10. The actuator of claim 1, further comprising one or more ports into the chamber.

11. The actuator of claim 10, wherein a check valve is disposed each of the one or more ports for maintaining the pressure in the chamber in order to actuate the actuation member.

12. The actuator of claim 10, further comprising a mechanism for selectively opening the one or more ports.

13. The actuator of claim 12, wherein the mechanism is a plug that is removable upon exposure to the first fluid.

14. The actuator of claim 13, wherein the plug is a timer or fuse used to control a timing of actuation of the actuator.

15. The actuator of claim 13, wherein the plug comprises a controlled electrolytic metallic material.

16. The actuator of claim 1, wherein the actuation member is a piston.

17. The actuator of claim 1, wherein the first fluid is a downhole fluid.

18. The actuator of claim 1, wherein the first fluid includes brine, acid, or a combination including at least one of the foregoing.

19. The actuator of claim 1, wherein the second fluid is a gas.

20. The actuator of claim 1, wherein the second fluid is hydrogen.

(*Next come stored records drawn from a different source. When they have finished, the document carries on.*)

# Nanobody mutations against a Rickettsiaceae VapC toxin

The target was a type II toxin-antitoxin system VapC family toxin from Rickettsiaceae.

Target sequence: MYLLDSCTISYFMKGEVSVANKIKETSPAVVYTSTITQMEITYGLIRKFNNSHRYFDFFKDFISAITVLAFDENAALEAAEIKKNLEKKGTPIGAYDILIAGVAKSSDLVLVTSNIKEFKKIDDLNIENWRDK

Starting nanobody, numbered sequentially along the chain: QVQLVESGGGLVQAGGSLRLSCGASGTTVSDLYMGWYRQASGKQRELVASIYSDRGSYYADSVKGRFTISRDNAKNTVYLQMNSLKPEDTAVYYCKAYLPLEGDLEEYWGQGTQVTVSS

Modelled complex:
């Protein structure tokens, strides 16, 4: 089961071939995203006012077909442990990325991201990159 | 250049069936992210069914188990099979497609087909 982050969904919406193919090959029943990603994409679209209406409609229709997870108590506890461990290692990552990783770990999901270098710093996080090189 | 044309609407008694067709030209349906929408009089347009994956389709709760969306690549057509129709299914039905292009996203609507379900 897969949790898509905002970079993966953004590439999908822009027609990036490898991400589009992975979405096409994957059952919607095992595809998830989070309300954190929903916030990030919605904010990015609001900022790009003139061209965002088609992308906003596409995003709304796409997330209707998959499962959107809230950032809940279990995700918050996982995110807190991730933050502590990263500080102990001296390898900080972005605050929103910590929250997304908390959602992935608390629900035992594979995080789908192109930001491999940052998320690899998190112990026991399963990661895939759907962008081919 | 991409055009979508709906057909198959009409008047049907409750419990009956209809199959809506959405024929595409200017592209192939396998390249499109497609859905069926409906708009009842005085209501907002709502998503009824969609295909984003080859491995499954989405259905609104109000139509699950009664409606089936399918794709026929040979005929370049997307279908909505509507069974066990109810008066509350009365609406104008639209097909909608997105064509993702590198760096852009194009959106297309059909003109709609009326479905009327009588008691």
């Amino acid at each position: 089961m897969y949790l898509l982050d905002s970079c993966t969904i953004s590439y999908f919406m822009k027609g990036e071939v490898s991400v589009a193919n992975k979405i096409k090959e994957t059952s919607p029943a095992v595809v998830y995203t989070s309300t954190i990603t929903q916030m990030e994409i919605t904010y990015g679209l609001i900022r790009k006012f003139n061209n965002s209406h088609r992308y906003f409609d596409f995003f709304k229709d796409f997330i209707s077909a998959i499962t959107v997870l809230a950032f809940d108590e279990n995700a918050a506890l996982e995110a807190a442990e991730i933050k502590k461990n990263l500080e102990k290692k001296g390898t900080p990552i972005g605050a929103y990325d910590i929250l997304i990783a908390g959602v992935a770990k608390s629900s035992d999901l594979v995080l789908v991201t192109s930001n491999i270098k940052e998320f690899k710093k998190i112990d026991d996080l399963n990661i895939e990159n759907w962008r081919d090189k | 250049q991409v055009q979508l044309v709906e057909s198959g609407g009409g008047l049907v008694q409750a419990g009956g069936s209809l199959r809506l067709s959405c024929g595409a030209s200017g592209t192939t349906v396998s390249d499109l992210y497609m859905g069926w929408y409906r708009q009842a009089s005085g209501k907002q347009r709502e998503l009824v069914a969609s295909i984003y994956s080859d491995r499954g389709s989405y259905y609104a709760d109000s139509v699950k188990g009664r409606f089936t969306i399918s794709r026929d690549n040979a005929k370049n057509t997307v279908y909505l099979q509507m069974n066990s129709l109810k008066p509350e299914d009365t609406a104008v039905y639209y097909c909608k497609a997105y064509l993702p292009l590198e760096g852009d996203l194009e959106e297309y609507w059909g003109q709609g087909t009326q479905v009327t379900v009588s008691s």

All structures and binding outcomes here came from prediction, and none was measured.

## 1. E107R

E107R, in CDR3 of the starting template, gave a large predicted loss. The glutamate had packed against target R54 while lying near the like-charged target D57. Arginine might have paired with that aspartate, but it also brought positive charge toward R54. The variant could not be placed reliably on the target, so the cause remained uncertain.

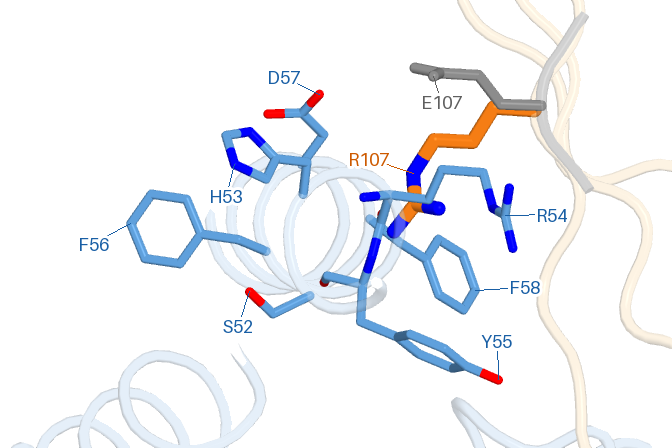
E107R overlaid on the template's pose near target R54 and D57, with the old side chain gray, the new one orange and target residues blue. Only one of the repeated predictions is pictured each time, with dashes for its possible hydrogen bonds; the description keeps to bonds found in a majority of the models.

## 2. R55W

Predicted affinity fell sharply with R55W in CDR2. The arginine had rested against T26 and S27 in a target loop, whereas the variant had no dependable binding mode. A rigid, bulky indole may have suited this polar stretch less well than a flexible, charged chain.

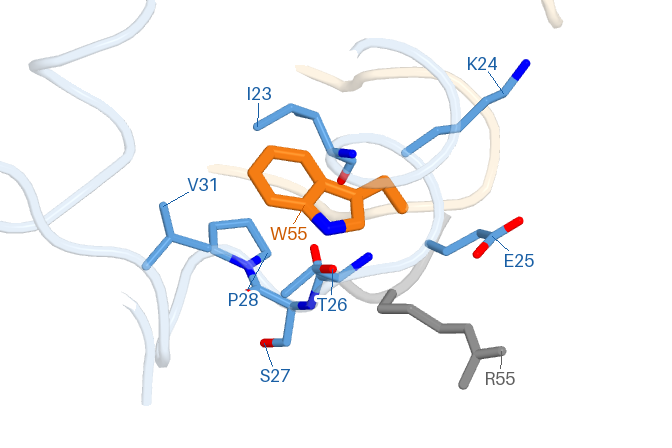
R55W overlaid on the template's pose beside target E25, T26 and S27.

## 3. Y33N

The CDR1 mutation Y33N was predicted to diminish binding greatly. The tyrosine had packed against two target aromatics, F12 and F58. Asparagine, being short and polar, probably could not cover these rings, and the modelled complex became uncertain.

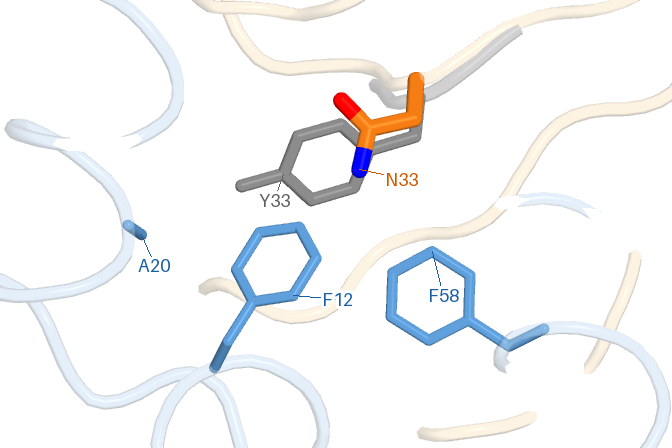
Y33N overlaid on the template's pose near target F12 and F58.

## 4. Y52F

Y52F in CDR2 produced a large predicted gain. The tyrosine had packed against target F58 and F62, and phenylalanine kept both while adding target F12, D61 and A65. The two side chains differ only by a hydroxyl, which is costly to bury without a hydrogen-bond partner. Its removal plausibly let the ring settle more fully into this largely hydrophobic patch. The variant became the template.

21. A method of controlling an actuator comprising:

exposing a fluid generating media to a first fluid, the media including a first electrochemical component and a second electrochemical component;

reacting the first and second electrochemical components electrochemically together upon exposure to the first fluid for generating a second fluid with the media; and

actuating an actuation member of the actuator with a pressure of the second fluid.

22. The method of claim 21 further comprising setting a volume, a composition, or a combination including at least one of the foregoing of the fluid generating media for controlling an actuation speed, an actuation magnitude, or a combination including at least one of the foregoing of the actuator upon exposure of the fluid generating media to the first fluid.